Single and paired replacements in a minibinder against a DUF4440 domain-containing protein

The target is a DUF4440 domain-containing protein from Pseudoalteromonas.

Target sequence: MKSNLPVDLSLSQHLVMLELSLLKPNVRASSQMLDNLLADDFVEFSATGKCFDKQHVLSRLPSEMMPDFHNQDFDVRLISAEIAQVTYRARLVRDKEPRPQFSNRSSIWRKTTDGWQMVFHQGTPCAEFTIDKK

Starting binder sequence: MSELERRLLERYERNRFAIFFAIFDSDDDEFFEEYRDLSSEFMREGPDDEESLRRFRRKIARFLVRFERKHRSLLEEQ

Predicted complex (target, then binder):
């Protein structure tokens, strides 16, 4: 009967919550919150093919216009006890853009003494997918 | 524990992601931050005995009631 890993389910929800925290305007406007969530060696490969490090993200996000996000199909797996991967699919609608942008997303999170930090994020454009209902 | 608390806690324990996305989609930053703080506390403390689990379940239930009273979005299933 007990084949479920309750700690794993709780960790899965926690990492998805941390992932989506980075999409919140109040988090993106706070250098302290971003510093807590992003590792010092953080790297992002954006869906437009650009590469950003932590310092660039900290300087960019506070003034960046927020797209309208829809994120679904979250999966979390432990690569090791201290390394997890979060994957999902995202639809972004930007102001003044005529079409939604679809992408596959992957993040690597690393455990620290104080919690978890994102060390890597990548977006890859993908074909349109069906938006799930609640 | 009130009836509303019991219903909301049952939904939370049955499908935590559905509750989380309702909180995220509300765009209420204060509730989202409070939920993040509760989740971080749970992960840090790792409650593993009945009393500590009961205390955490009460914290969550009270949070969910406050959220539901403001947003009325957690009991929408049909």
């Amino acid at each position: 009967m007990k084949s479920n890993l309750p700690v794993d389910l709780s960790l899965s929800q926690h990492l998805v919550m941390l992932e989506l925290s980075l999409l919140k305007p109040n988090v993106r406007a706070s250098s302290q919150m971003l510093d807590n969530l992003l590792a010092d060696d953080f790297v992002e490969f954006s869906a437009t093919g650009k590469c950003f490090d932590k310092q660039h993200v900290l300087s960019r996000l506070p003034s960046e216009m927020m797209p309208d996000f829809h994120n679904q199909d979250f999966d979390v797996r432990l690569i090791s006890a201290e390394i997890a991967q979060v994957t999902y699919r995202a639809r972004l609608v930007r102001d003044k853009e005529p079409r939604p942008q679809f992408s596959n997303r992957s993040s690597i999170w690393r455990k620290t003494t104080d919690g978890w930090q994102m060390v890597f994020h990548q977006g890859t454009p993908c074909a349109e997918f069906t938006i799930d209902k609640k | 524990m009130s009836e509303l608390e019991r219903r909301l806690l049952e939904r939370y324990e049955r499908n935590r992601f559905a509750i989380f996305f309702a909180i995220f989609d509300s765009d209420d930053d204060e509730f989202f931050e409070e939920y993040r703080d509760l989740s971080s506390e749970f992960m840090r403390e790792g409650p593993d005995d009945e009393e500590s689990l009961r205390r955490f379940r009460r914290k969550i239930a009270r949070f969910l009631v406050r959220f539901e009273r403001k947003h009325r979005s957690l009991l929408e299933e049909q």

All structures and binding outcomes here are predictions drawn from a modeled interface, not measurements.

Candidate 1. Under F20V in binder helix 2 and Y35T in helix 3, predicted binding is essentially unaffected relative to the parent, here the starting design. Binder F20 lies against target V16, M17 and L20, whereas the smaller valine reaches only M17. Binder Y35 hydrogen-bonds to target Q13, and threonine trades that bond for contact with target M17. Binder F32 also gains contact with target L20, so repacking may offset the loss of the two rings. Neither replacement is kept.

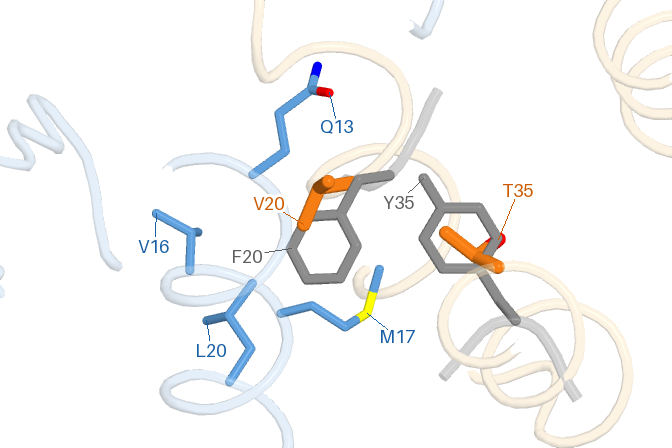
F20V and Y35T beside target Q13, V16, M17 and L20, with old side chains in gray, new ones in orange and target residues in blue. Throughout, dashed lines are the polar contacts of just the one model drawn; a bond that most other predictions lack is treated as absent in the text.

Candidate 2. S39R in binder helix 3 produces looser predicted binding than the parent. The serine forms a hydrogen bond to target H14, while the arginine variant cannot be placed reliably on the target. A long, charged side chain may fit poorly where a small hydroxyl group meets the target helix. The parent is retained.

○ ○ ○ ○ ○ ○ ○

Begin at the first line of the material and transcribe each line exactly. End with the line containing "Predicted complex (target, then", and give nothing else.

Single and paired replacements in a minibinder against a DUF4440 domain-containing protein

The target is a DUF4440 domain-containing protein from Pseudoalteromonas.

Target sequence: MKSNLPVDLSLSQHLVMLELSLLKPNVRASSQMLDNLLADDFVEFSATGKCFDKQHVLSRLPSEMMPDFHNQDFDVRLISAEIAQVTYRARLVRDKEPRPQFSNRSSIWRKTTDGWQMVFHQGTPCAEFTIDKK

Starting binder sequence: MSELERRLLERYERNRFAIFFAIFDSDDDEFFEEYRDLSSEFMREGPDDEESLRRFRRKIARFLVRFERKHRSLLEEQ

Predicted complex (target, then binder):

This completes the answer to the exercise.